The replicability of results published in individual articles was examined with the Test of Insufficient Variance (TIVA) and the Replicability-Index.  TIVA tests bias by comparing the variance of observed z-scores against the variance that is expected based on sampling error.  As sampling error for z-scores is 1, observed z-scores should have at least a variance of 1. If there is heterogeneity, variance can be even greater, but it cannot be smaller than 1.  TIVA uses the chi-square test for variances to compute the probability that a variance less than 1 was simply due to chance.  A p-value less than .10 is used to flag an article as questionable.

The Replicability-Index (R-Index) used observed power to test bias. Z-scores are converted into a measure of observed power and median observed power is used as an estimate of power.  The success rate (percentage of significant results) should match observed power.  The difference between success rate and median power shows an inflated success rate.  The R-Index subtracts inflation from median observed power.  A value of 50% is used as the minimum criterion for replicability.

Articles that pass both tests are examined in more detail to identify studies with high replicability.  Only three articles passed this test.

1   Greitemeyer, Kastenmüller, and Fischer (2013) [R-Index = .80]

The article with the highest R-Index reported 4 studies.  The high R-Index for this article is due to Studies 2 to 4.  Studies 3 and 4 used a 2 x 3 between subject design with gender and three priming conditions. Both studies produced strong evidence for an interaction effect, Study 3: F(2,111) = 12.31, z = 4.33, Study 4: F(2,94) = 7.46, z = 3.30.  The pattern of the interaction is very similar in the two studies.  For women, the means are very similar and not significantly different for each other.  For men, the two mating prime conditions are very similar and significantly different from the control condition.  The standardized effect sizes for the difference between the combined mating prime conditions and the control conditions are large, Study 3: t(110) = 6.09, p < .001, z = 5.64, d = 1.63; Study 4: t(94) = 5.12, d = 1.30.

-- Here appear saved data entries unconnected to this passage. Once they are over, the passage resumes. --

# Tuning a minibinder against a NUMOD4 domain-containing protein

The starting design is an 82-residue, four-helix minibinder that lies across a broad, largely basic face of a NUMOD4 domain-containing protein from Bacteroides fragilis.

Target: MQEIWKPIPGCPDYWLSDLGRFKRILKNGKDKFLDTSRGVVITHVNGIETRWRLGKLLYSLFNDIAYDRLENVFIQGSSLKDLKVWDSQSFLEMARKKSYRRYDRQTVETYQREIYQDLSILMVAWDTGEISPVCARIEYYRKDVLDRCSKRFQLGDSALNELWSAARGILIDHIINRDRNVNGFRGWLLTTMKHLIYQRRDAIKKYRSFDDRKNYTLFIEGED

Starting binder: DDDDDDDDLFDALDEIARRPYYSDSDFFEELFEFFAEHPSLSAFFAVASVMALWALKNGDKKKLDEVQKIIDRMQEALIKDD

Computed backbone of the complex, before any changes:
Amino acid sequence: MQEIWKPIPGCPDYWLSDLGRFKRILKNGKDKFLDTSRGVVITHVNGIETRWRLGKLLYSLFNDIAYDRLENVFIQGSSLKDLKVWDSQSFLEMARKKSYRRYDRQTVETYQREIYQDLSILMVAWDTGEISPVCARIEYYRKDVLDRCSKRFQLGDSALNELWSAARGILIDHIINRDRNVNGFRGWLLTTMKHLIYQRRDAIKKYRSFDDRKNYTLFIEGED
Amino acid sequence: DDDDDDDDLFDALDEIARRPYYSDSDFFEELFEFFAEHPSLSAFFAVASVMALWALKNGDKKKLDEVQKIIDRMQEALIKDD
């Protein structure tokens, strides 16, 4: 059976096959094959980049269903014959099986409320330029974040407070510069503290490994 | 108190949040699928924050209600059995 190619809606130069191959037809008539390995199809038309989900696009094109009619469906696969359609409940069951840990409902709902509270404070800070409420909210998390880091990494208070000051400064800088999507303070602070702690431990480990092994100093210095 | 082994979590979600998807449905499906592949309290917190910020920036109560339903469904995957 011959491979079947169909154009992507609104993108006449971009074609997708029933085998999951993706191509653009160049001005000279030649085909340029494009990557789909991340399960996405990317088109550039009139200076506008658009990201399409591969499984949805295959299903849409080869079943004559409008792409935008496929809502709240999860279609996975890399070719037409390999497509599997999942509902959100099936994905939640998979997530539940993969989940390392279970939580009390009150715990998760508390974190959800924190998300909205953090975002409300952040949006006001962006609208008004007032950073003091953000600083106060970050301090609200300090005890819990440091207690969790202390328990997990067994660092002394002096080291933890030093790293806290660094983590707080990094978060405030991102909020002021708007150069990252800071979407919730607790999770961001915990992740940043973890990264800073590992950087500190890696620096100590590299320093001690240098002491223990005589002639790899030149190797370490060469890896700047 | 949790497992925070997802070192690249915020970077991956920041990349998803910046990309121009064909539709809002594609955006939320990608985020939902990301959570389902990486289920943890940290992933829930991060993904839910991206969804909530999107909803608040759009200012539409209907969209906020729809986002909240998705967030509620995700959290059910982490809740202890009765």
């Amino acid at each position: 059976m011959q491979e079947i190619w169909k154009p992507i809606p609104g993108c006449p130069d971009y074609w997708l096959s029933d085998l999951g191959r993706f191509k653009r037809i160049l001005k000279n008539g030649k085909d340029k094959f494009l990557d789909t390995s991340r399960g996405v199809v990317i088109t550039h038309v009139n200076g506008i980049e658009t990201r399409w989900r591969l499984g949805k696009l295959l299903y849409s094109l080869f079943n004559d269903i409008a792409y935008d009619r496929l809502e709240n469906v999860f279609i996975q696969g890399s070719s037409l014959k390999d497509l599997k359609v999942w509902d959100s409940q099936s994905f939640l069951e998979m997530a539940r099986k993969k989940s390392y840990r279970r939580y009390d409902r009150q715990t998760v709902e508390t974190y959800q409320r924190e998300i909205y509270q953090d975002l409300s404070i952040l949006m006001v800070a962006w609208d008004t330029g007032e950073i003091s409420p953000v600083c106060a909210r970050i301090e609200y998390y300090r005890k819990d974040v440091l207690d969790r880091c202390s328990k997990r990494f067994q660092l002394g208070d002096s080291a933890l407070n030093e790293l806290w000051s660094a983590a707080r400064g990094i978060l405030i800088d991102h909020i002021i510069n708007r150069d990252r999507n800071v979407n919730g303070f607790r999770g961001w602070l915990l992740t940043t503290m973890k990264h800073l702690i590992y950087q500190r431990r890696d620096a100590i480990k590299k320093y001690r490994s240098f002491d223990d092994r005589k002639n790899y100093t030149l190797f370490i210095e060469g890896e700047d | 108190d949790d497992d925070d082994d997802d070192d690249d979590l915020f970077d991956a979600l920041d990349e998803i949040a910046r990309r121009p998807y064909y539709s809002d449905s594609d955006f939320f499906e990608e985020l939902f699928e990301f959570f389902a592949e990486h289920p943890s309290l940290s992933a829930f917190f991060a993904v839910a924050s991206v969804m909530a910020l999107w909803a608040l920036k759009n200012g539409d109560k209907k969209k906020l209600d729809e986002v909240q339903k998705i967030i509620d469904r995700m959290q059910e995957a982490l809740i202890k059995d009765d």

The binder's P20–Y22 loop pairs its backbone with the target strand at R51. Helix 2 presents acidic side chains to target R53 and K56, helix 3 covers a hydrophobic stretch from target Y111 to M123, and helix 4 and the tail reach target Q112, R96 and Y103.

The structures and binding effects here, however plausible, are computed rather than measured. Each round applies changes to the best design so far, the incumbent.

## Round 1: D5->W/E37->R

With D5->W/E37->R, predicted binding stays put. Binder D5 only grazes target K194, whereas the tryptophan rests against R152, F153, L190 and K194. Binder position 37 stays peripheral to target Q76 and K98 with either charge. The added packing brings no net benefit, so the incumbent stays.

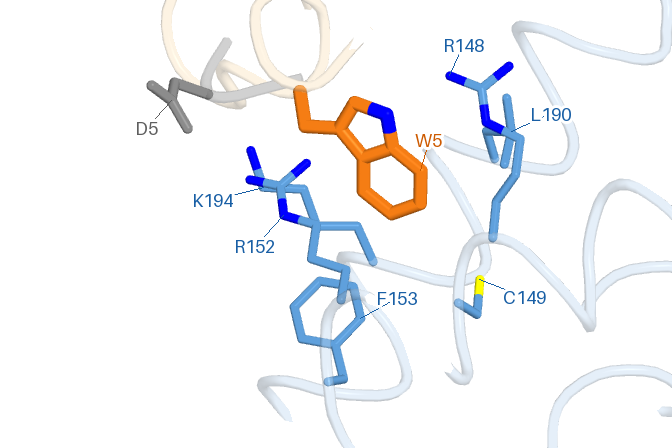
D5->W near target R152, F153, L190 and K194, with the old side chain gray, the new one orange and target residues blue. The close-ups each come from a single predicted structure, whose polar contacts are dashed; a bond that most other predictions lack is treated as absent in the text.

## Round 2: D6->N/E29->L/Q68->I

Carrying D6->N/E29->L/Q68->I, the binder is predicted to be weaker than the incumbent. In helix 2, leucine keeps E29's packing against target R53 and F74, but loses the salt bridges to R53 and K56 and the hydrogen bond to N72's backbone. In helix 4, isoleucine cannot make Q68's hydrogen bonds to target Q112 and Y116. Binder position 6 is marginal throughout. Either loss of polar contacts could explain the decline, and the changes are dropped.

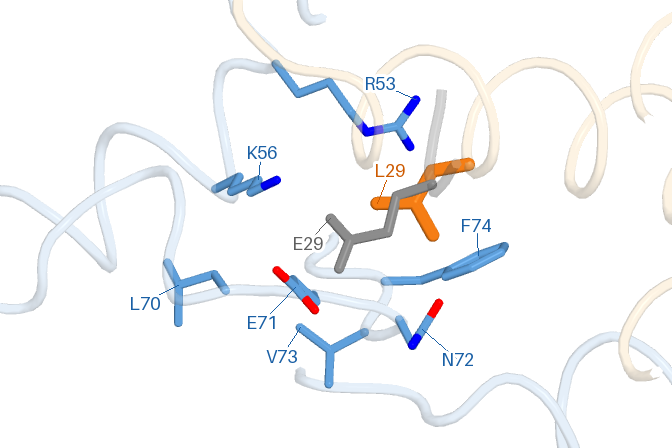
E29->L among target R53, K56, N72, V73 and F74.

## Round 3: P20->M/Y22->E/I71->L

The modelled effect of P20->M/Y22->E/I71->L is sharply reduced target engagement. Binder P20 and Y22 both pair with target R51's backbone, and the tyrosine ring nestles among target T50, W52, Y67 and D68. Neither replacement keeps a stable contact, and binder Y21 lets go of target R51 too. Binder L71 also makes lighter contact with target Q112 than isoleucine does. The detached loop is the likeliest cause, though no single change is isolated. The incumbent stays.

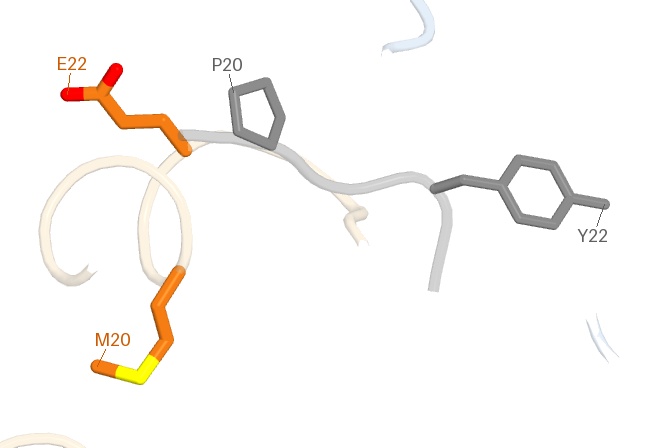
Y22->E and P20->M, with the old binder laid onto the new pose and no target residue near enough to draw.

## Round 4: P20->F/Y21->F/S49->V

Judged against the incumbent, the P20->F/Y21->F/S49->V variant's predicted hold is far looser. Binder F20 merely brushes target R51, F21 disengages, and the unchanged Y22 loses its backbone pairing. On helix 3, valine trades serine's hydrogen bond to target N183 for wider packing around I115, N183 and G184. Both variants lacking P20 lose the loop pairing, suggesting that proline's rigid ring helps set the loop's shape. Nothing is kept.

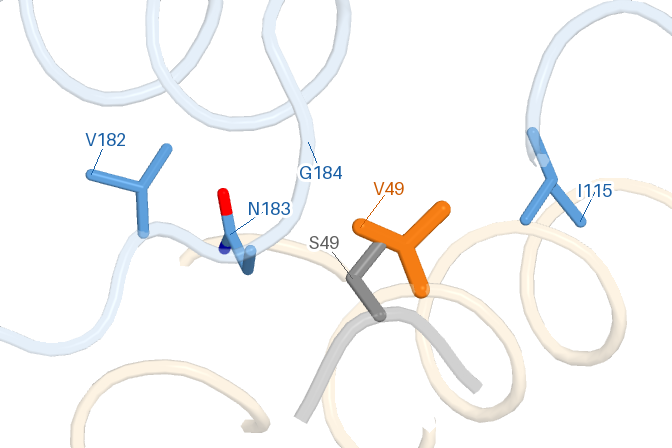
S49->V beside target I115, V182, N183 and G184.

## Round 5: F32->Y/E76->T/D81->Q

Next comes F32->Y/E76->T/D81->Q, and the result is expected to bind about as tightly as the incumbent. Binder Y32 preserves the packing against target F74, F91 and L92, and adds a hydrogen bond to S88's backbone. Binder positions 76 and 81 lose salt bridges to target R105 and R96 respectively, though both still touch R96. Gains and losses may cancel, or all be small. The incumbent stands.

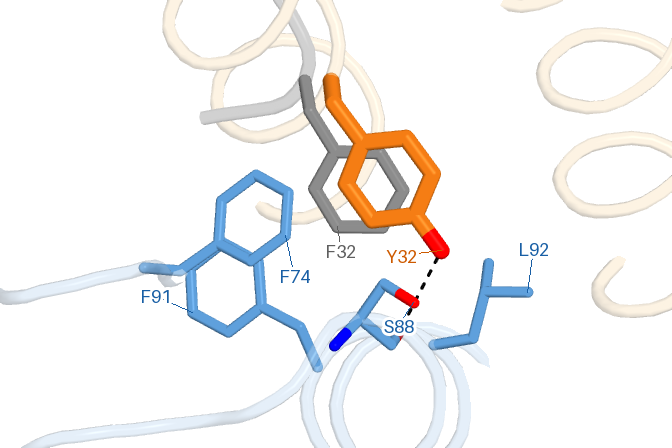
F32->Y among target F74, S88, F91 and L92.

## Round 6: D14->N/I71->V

Taken at face value, these results are highly replicable, but there are some concerns about the reported results. The means in conditions that are not predicted to differ from each other are very similar.  I tested the probability of this event to occur using TIVA and compared the means of the two mating prime conditions for men and women in the two studies.  The four z-scores were z = 0.53, 0.08, 0.09, and -0.40.  The variance should be 1, but the observed variance is only Var(z) = 0.14.  The probability of this reduction in variance to occur by chance is p = .056.  Thus, even though the overall R-Index for this article is high and the reported effect sizes are very high, it is likely that an actual replication study will produce weaker effects and may not replicate the original findings.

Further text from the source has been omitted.